══ Source records
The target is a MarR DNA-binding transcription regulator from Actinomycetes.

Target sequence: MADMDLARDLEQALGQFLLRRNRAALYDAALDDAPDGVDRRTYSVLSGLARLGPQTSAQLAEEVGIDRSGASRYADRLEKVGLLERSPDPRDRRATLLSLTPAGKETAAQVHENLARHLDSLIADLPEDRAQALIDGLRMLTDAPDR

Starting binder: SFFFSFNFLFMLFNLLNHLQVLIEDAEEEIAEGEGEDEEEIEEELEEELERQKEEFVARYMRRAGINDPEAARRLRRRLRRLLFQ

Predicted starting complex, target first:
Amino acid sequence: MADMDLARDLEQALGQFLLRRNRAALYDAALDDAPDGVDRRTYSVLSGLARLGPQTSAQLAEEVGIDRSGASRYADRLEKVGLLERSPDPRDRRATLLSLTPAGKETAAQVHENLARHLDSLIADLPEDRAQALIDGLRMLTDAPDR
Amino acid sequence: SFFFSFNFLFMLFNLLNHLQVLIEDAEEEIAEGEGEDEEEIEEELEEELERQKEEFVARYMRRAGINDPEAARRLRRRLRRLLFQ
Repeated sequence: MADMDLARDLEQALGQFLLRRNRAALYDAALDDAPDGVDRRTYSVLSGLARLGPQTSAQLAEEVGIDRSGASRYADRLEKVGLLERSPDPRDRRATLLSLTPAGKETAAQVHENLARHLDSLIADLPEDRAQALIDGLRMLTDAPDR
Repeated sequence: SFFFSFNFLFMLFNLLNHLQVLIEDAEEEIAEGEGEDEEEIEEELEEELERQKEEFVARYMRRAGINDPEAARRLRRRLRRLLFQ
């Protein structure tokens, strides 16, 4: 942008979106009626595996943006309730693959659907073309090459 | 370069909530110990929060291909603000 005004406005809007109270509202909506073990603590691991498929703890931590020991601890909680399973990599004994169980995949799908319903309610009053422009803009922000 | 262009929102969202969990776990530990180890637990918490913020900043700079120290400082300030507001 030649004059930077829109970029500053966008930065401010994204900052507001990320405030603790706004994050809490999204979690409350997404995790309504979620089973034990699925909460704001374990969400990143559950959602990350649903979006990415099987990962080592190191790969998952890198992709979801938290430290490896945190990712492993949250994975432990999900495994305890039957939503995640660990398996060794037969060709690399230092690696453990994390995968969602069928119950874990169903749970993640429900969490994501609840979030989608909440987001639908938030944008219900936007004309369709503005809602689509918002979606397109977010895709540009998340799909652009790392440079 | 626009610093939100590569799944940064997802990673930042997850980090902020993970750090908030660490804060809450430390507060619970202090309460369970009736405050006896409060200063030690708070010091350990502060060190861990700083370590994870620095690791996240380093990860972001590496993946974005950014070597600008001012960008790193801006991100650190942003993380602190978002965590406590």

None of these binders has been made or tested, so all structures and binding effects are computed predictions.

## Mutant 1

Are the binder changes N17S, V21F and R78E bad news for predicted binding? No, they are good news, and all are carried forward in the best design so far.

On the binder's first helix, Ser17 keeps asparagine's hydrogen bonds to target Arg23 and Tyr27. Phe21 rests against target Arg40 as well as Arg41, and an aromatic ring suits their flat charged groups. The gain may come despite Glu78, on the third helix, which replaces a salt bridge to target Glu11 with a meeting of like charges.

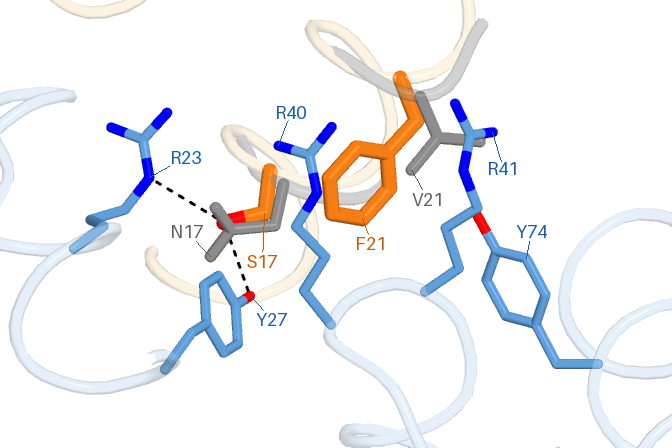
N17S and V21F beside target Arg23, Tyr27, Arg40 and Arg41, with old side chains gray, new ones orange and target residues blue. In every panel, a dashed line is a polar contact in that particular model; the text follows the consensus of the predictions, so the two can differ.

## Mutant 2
════
▶ Exercise brief: Leaving the pictures out, copy exactly the lines from the line that contains "On the binder's" to the last line of the data, both ends included.

▶ Task answer:
On the binder's first helix, Ser17 keeps asparagine's hydrogen bonds to target Arg23 and Tyr27. Phe21 rests against target Arg40 as well as Arg41, and an aromatic ring suits their flat charged groups. The gain may come despite Glu78, on the third helix, which replaces a salt bridge to target Glu11 with a meeting of like charges.

N17S and V21F beside target Arg23, Tyr27, Arg40 and Arg41, with old side chains gray, new ones orange and target residues blue. In every panel, a dashed line is a polar contact in that particular model; the text follows the consensus of the predictions, so the two can differ.

## Mutant 2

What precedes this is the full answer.